**** Records provided

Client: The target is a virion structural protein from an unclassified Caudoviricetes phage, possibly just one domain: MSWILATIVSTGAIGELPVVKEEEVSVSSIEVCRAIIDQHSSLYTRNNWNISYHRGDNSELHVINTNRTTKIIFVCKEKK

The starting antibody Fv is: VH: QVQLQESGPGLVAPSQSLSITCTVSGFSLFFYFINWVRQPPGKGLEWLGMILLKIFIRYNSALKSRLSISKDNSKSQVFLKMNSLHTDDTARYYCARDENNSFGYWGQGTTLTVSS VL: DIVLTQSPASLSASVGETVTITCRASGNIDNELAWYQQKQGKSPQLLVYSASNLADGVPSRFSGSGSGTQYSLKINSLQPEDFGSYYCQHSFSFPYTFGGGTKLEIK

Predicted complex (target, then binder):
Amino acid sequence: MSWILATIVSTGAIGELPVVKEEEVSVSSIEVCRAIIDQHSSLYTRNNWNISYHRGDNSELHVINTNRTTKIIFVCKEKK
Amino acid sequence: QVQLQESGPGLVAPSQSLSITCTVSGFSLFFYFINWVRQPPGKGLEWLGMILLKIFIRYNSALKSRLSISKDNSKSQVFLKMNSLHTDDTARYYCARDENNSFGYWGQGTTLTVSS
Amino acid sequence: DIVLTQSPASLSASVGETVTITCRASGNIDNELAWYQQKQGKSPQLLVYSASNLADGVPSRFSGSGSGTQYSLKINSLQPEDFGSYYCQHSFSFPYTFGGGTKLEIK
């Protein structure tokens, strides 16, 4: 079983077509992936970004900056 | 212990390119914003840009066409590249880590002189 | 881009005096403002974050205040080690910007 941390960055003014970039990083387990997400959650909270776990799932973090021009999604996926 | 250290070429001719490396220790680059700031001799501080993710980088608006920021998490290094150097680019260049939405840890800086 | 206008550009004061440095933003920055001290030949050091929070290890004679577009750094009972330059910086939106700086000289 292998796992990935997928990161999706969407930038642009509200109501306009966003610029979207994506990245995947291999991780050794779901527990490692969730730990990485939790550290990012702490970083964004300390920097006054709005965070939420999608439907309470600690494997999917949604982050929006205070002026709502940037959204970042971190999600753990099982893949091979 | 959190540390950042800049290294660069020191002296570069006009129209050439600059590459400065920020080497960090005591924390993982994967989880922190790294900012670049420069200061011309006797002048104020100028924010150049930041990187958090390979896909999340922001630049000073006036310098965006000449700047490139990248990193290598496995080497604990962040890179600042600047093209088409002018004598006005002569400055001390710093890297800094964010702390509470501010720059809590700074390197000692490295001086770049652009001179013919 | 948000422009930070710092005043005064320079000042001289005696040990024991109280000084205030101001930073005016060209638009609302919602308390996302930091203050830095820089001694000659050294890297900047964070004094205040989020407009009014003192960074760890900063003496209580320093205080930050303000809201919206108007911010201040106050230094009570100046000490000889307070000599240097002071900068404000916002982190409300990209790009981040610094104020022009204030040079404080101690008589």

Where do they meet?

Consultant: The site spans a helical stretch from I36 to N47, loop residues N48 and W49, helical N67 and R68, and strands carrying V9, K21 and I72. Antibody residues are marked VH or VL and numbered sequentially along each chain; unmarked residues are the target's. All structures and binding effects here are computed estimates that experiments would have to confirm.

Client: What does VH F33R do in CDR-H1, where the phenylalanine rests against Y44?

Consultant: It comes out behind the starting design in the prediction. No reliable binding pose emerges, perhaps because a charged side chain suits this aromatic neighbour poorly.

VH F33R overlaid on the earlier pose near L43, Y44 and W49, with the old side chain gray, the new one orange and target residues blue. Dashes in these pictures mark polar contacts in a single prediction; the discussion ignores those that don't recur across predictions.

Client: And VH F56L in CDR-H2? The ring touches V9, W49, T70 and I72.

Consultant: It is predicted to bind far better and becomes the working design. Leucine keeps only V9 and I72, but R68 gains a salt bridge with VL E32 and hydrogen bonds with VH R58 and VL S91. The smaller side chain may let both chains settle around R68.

********

## What is required
Look back at the entries above and repeat, unchanged, every line from the line holding "Consultant: The site" through the line holding "Client: What does".

## Reply to the exercise
Consultant: The site spans a helical stretch from I36 to N47, loop residues N48 and W49, helical N67 and R68, and strands carrying V9, K21 and I72. Antibody residues are marked VH or VL and numbered sequentially along each chain; unmarked residues are the target's. All structures and binding effects here are computed estimates that experiments would have to confirm.

Client: What does VH F33R do in CDR-H1, where the phenylalanine rests against Y44?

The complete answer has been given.